= Ron Harris (photographer) =

American photographer and television director

Ron Harris (1933 – May 26, 2017) was an American photographer, videographer, and television director.

==Early life and career==
Harris was born in The Bronx, and attended High School of Performing Arts. He began his career as a fashion photographer.

==Aerobicise==
In 1980, Aerobicise began with a four-minute pilot featuring Harris’ then girlfriend, Jami Allen, later associate producer and voice-over of Aerobicise.

In 1981, Harris created and directed the exercise show, Aerobicise on the cable television network Showtime. Aerobicise was nominated for a CableACE Award and became the highest grossing exercise video series of its time. He later created 20 Minute Workout.

Most of the performers in the original Aerobicise show were trained dancers. The performers included Jane Leeves, Jami Allen, Loryanna Catalano, Deborah Corday, Tina Rocca, Tamarah Park, Beth Farrelly, Amanda Lee, Debbie Bellman, Evangeline Browne, Darcy DeMoss, Lee Nicholl, Dan Peterson, and Adria Wilson.

The uniqueness of the Aerobicise concept was that it filmed performers using a white turntable floor, which rotated as the exercises were performed, with little narration. A unique soundtrack was also created just for the show. This contrasted with typical exercise videos and TV shows of the day, which were filmed in a typical room with an instructor at the front of the room. The choreographed exercises had the performers in configurations that lent themselves to filming from various angles, including above the turntable. It produced an artistic and even hypnotic approach to exercise programming.

The Library of Congress Copyright Collection has 55 Showtime episodes.

In 1985, Harris wrote the book Aerobicise 20 minutes a day published and distributed by Simon & Schuster in 1986.
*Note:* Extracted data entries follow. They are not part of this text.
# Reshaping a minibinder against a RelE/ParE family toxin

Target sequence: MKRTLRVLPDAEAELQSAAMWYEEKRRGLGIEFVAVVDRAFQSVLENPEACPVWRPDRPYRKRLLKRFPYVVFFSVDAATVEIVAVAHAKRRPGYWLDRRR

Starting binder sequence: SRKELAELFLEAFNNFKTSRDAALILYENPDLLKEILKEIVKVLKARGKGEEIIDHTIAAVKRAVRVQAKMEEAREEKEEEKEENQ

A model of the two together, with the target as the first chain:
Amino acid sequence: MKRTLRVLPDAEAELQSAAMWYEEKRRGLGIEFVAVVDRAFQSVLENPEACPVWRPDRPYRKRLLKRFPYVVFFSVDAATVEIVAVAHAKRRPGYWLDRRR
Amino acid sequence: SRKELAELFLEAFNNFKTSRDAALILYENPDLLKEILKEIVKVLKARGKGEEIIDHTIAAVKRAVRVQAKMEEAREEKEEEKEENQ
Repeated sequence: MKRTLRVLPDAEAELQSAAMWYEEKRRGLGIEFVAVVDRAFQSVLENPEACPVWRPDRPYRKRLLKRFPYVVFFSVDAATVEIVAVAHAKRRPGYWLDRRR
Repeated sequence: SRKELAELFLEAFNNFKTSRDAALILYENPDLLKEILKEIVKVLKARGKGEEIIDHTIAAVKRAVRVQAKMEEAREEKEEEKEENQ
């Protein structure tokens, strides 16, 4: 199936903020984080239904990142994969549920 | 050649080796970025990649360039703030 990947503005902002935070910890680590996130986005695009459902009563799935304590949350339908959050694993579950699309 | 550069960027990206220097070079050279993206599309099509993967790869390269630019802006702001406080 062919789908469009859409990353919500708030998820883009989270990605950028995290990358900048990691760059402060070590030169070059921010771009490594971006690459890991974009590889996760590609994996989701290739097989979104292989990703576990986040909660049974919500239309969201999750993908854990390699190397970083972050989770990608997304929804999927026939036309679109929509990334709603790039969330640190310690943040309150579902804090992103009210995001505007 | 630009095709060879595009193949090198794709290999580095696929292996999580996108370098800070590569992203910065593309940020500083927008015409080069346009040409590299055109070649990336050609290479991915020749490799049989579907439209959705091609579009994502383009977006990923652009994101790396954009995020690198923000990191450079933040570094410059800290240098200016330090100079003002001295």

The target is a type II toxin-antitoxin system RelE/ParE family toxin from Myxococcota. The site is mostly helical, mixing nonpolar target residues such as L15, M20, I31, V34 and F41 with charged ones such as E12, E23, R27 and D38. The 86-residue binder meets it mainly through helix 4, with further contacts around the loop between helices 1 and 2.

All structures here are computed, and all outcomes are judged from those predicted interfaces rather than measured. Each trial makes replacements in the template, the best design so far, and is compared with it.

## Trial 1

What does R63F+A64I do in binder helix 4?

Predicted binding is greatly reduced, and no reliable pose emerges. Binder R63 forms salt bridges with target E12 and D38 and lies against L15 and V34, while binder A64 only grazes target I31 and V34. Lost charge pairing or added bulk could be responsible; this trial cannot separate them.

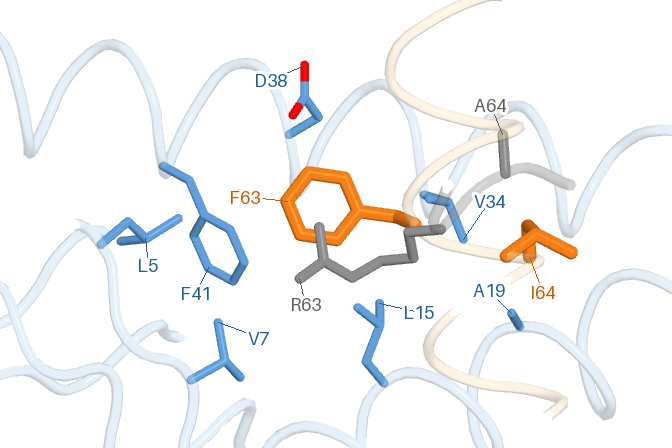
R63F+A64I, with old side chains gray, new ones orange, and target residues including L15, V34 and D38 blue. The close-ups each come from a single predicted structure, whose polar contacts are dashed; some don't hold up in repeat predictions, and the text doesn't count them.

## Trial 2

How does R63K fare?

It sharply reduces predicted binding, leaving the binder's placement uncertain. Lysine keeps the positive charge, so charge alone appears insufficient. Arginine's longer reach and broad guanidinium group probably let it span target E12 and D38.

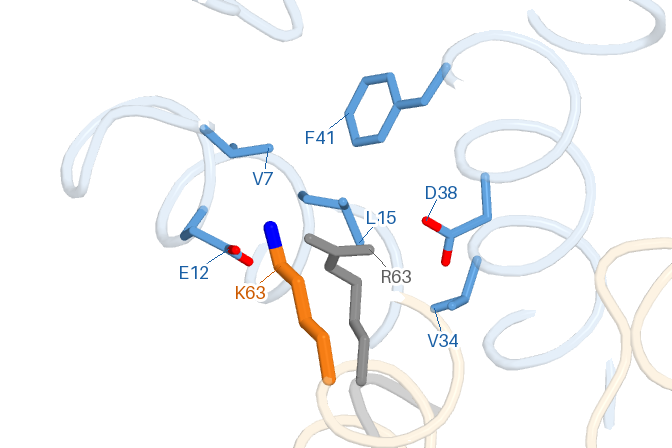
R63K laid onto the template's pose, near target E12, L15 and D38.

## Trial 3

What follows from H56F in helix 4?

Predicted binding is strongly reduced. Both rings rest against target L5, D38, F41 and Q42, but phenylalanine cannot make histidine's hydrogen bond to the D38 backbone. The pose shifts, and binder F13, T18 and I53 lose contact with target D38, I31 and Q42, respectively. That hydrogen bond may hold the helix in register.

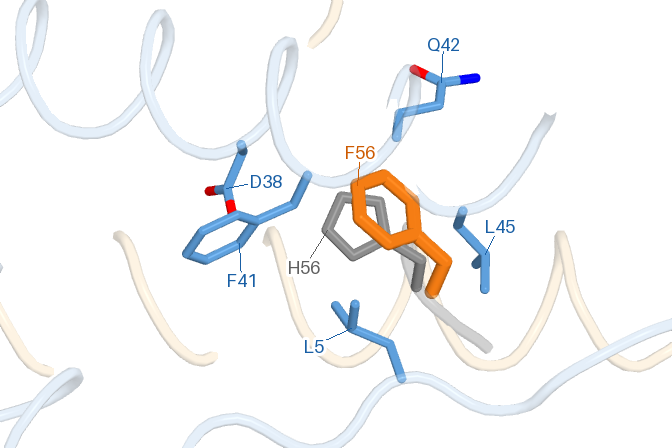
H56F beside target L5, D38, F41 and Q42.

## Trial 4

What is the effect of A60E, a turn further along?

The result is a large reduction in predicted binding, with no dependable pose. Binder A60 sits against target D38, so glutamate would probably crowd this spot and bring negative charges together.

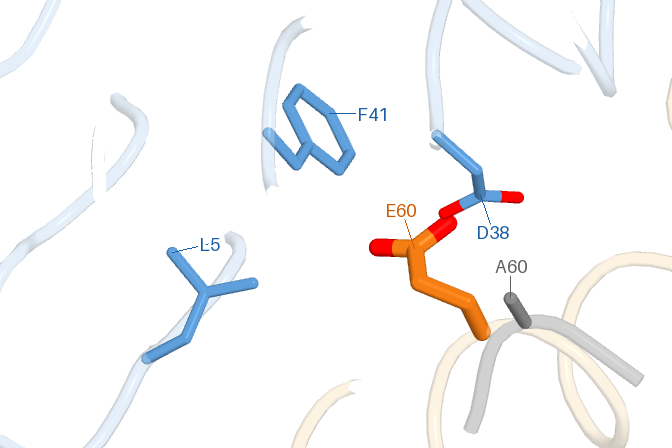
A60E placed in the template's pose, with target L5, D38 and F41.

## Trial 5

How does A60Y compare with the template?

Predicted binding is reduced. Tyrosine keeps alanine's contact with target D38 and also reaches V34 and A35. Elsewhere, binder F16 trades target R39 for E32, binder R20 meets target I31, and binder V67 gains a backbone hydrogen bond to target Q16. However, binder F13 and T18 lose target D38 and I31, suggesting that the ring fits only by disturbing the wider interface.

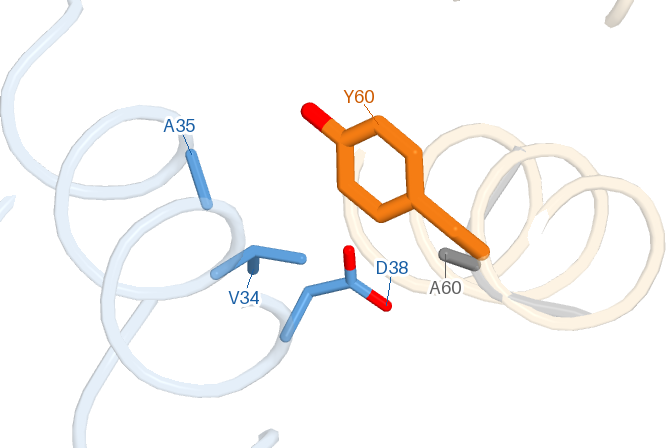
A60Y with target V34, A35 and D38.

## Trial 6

The Aerobicise series was released by Paramount Home Video between 1982 and 1995 and was available in LaserDisc, CED, VHS, and DVD formats. In 1983, Aerobiscise: The Original Music was also sold through the Ronco label on vinyl and cassette tapes.

==Later career and controversy==
Years after Aerobiscise and its spinoffs on network TV had been a great success, Harris decided to jettison fashion and artistic work for pornography in the early days of widespread internet use. In 1996, Harris launched RonHarris.com, an adult-oriented website featuring models between the ages of 18 and 24.
He used his white turntable, formerly used for Aerobiscise, with fully nude models.

In 1999, Harris dipped further into controversy and launched ronsangels.com, a site that, according to the BBC, offered "the eggs of eight models for auction over the internet" with bids starting "between US$15,000 and US$150,000, depending on the model". Harris describes his idea as, "Darwin's natural selection at its very best". Critics have stated that this equates to profit-based eugenics. The egg auction portion of site was revealed to be a hoax, a mere publicity stunt designed to drive traffic to Harris' pornographic website, then called eroticboxoffice.com.

In 2013, American Apparel teamed with Harris to create a tumblr.